● **THE TASK**:
Leave out the pictures and copy everything else in the records exactly.

● **PROVIDED DATA**:

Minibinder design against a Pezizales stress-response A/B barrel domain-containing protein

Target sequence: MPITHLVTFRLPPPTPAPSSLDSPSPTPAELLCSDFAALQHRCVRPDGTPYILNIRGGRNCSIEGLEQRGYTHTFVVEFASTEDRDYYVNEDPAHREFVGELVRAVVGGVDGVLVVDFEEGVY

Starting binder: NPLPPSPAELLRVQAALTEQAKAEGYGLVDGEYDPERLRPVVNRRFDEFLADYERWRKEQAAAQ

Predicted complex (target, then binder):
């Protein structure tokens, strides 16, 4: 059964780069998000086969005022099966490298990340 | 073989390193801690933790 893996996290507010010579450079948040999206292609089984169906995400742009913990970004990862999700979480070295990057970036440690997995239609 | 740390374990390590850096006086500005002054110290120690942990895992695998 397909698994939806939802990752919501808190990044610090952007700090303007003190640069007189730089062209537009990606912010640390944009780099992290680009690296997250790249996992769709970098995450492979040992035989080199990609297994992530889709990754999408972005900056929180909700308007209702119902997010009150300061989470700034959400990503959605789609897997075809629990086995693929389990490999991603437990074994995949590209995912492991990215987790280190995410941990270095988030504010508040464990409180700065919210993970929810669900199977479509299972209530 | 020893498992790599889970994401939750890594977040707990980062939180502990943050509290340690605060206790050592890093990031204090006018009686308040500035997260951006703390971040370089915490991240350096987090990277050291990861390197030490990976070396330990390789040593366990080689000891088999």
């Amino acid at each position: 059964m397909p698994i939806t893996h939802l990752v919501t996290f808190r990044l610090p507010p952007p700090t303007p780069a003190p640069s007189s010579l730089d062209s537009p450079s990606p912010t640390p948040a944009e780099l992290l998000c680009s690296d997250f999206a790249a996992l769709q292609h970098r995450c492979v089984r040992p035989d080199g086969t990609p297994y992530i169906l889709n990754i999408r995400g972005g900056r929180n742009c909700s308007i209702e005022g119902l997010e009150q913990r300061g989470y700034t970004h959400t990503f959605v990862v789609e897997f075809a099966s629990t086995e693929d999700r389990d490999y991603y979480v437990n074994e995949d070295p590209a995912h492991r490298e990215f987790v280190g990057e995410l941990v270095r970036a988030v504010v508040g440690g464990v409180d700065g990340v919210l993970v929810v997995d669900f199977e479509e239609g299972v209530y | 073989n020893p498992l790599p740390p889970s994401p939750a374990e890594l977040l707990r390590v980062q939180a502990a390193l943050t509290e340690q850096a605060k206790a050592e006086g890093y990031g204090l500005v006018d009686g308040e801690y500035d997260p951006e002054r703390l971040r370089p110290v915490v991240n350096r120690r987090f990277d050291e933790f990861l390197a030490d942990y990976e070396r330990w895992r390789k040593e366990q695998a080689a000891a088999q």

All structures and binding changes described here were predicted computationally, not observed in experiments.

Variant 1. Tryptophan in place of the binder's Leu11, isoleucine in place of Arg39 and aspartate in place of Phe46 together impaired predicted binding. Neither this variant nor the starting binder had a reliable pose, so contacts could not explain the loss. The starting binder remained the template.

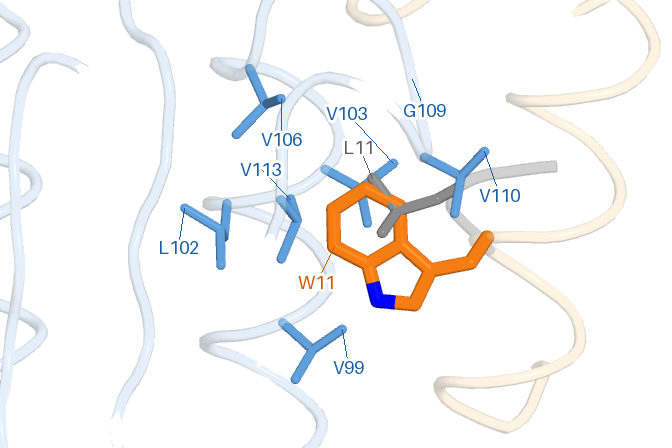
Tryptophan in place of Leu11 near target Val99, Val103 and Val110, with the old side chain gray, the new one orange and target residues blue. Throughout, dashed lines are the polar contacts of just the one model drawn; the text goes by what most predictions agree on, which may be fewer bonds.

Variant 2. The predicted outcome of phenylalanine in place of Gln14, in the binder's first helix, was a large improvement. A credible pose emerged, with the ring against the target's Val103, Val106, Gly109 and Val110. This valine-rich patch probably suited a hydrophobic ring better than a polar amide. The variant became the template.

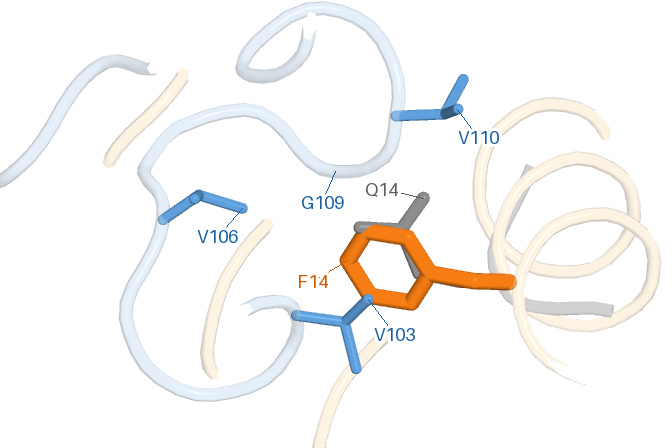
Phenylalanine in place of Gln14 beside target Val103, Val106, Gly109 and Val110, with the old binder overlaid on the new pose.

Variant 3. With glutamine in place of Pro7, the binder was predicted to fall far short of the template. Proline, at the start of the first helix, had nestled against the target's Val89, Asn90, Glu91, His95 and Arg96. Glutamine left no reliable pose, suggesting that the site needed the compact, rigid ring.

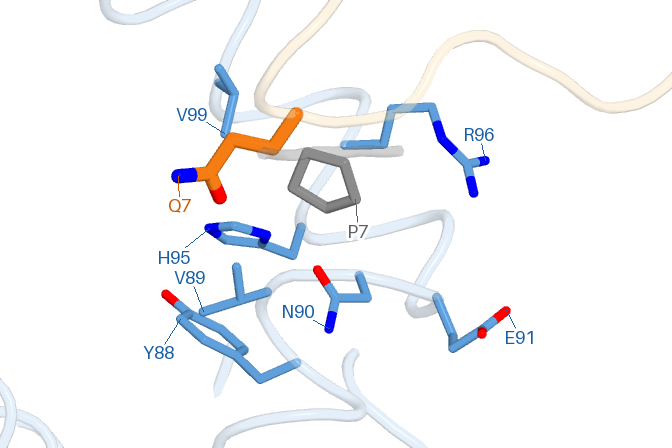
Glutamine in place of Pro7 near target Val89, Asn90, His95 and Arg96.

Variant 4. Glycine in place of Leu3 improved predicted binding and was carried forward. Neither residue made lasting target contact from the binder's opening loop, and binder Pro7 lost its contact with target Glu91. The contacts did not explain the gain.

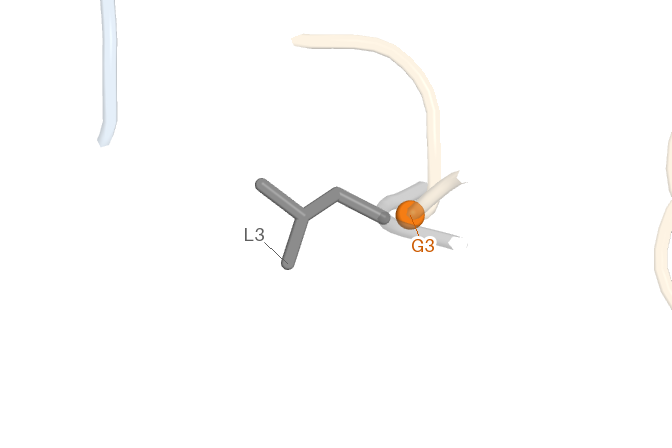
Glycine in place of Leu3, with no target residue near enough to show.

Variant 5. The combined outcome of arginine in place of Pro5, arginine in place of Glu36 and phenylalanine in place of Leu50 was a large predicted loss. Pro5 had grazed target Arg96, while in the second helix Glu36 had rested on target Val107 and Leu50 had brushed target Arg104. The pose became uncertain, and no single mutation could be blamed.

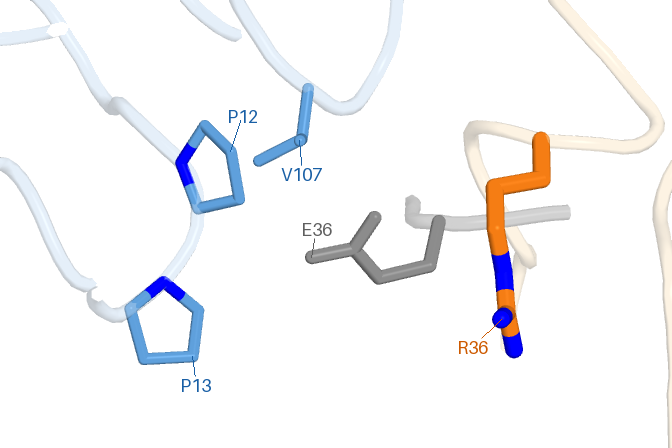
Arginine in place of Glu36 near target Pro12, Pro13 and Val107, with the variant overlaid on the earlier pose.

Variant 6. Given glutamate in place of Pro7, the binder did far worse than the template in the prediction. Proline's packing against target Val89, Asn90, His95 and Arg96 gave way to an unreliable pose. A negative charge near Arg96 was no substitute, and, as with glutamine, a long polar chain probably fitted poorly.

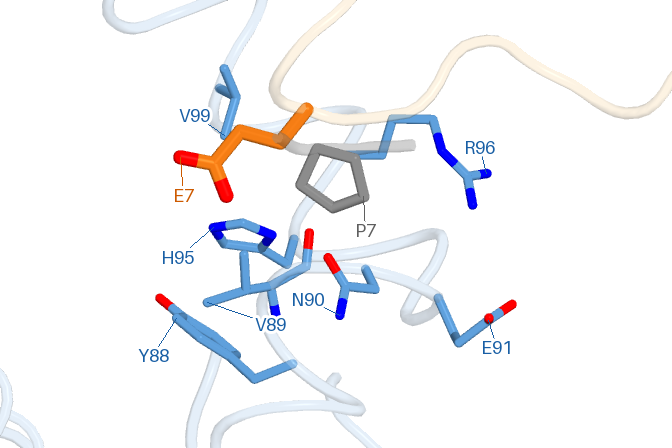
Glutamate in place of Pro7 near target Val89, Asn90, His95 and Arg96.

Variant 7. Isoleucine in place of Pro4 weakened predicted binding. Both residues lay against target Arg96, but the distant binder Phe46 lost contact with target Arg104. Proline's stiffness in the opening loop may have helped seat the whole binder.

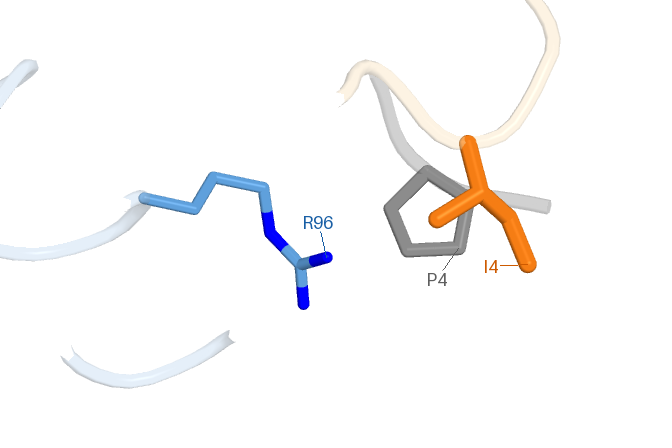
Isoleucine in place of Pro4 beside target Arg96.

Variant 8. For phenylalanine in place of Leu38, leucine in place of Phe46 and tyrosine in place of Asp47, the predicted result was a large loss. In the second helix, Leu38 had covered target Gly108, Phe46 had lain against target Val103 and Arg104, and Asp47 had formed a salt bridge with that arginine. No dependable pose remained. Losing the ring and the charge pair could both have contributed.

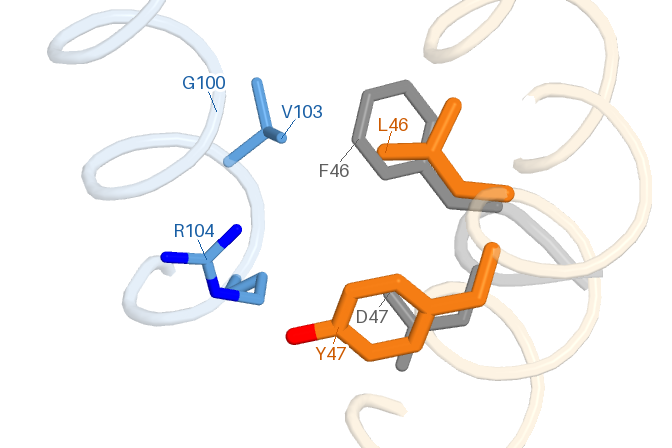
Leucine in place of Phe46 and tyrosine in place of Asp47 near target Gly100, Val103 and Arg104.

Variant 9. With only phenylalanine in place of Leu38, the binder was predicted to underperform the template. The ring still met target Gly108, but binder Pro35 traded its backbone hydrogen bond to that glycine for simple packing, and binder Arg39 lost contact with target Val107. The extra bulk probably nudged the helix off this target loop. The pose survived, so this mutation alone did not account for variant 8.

● **PROBLEM SOLUTION**:
Minibinder design against a Pezizales stress-response A/B barrel domain-containing protein

Target sequence: MPITHLVTFRLPPPTPAPSSLDSPSPTPAELLCSDFAALQHRCVRPDGTPYILNIRGGRNCSIEGLEQRGYTHTFVVEFASTEDRDYYVNEDPAHREFVGELVRAVVGGVDGVLVVDFEEGVY

Starting binder: NPLPPSPAELLRVQAALTEQAKAEGYGLVDGEYDPERLRPVVNRRFDEFLADYERWRKEQAAAQ

Predicted complex (target, then binder):
């Protein structure tokens, strides 16, 4: 059964780069998000086969005022099966490298990340 | 073989390193801690933790 893996996290507010010579450079948040999206292609089984169906995400742009913990970004990862999700979480070295990057970036440690997995239609 | 740390374990390590850096006086500005002054110290120690942990895992695998 397909698994939806939802990752919501808190990044610090952007700090303007003190640069007189730089062209537009990606912010640390944009780099992290680009690296997250790249996992769709970098995450492979040992035989080199990609297994992530889709990754999408972005900056929180909700308007209702119902997010009150300061989470700034959400990503959605789609897997075809629990086995693929389990490999991603437990074994995949590209995912492991990215987790280190995410941990270095988030504010508040464990409180700065919210993970929810669900199977479509299972209530 | 020893498992790599889970994401939750890594977040707990980062939180502990943050509290340690605060206790050592890093990031204090006018009686308040500035997260951006703390971040370089915490991240350096987090990277050291990861390197030490990976070396330990390789040593366990080689000891088999």
């Amino acid at each position: 059964m397909p698994i939806t893996h939802l990752v919501t996290f808190r990044l610090p507010p952007p700090t303007p780069a003190p640069s007189s010579l730089d062209s537009p450079s990606p912010t640390p948040a944009e780099l992290l998000c680009s690296d997250f999206a790249a996992l769709q292609h970098r995450c492979v089984r040992p035989d080199g086969t990609p297994y992530i169906l889709n990754i999408r995400g972005g900056r929180n742009c909700s308007i209702e005022g119902l997010e009150q913990r300061g989470y700034t970004h959400t990503f959605v990862v789609e897997f075809a099966s629990t086995e693929d999700r389990d490999y991603y979480v437990n074994e995949d070295p590209a995912h492991r490298e990215f987790v280190g990057e995410l941990v270095r970036a988030v504010v508040g440690g464990v409180d700065g990340v919210l993970v929810v997995d669900f199977e479509e239609g299972v209530y | 073989n020893p498992l790599p740390p889970s994401p939750a374990e890594l977040l707990r390590v980062q939180a502990a390193l943050t509290e340690q850096a605060k206790a050592e006086g890093y990031g204090l500005v006018d009686g308040e801690y500035d997260p951006e002054r703390l971040r370089p110290v915490v991240n350096r120690r987090f990277d050291e933790f990861l390197a030490d942990y990976e070396r330990w895992r390789k040593e366990q695998a080689a000891a088999q």

All structures and binding changes described here were predicted computationally, not observed in experiments.

Variant 1. Tryptophan in place of the binder's Leu11, isoleucine in place of Arg39 and aspartate in place of Phe46 together impaired predicted binding. Neither this variant nor the starting binder had a reliable pose, so contacts could not explain the loss. The starting binder remained the template.

Tryptophan in place of Leu11 near target Val99, Val103 and Val110, with the old side chain gray, the new one orange and target residues blue. Throughout, dashed lines are the polar contacts of just the one model drawn; the text goes by what most predictions agree on, which may be fewer bonds.

Variant 2. The predicted outcome of phenylalanine in place of Gln14, in the binder's first helix, was a large improvement. A credible pose emerged, with the ring against the target's Val103, Val106, Gly109 and Val110. This valine-rich patch probably suited a hydrophobic ring better than a polar amide. The variant became the template.

Phenylalanine in place of Gln14 beside target Val103, Val106, Gly109 and Val110, with the old binder overlaid on the new pose.

Variant 3. With glutamine in place of Pro7, the binder was predicted to fall far short of the template. Proline, at the start of the first helix, had nestled against the target's Val89, Asn90, Glu91, His95 and Arg96. Glutamine left no reliable pose, suggesting that the site needed the compact, rigid ring.

Glutamine in place of Pro7 near target Val89, Asn90, His95 and Arg96.

Variant 4. Glycine in place of Leu3 improved predicted binding and was carried forward. Neither residue made lasting target contact from the binder's opening loop, and binder Pro7 lost its contact with target Glu91. The contacts did not explain the gain.

Glycine in place of Leu3, with no target residue near enough to show.

Variant 5. The combined outcome of arginine in place of Pro5, arginine in place of Glu36 and phenylalanine in place of Leu50 was a large predicted loss. Pro5 had grazed target Arg96, while in the second helix Glu36 had rested on target Val107 and Leu50 had brushed target Arg104. The pose became uncertain, and no single mutation could be blamed.

Arginine in place of Glu36 near target Pro12, Pro13 and Val107, with the variant overlaid on the earlier pose.

Variant 6. Given glutamate in place of Pro7, the binder did far worse than the template in the prediction. Proline's packing against target Val89, Asn90, His95 and Arg96 gave way to an unreliable pose. A negative charge near Arg96 was no substitute, and, as with glutamine, a long polar chain probably fitted poorly.

Glutamate in place of Pro7 near target Val89, Asn90, His95 and Arg96.

Variant 7. Isoleucine in place of Pro4 weakened predicted binding. Both residues lay against target Arg96, but the distant binder Phe46 lost contact with target Arg104. Proline's stiffness in the opening loop may have helped seat the whole binder.

Isoleucine in place of Pro4 beside target Arg96.

Variant 8. For phenylalanine in place of Leu38, leucine in place of Phe46 and tyrosine in place of Asp47, the predicted result was a large loss. In the second helix, Leu38 had covered target Gly108, Phe46 had lain against target Val103 and Arg104, and Asp47 had formed a salt bridge with that arginine. No dependable pose remained. Losing the ring and the charge pair could both have contributed.

Leucine in place of Phe46 and tyrosine in place of Asp47 near target Gly100, Val103 and Arg104.

Variant 9. With only phenylalanine in place of Leu38, the binder was predicted to underperform the template. The ring still met target Gly108, but binder Pro35 traded its backbone hydrogen bond to that glycine for simple packing, and binder Arg39 lost contact with target Val107. The extra bulk probably nudged the helix off this target loop. The pose survived, so this mutation alone did not account for variant 8.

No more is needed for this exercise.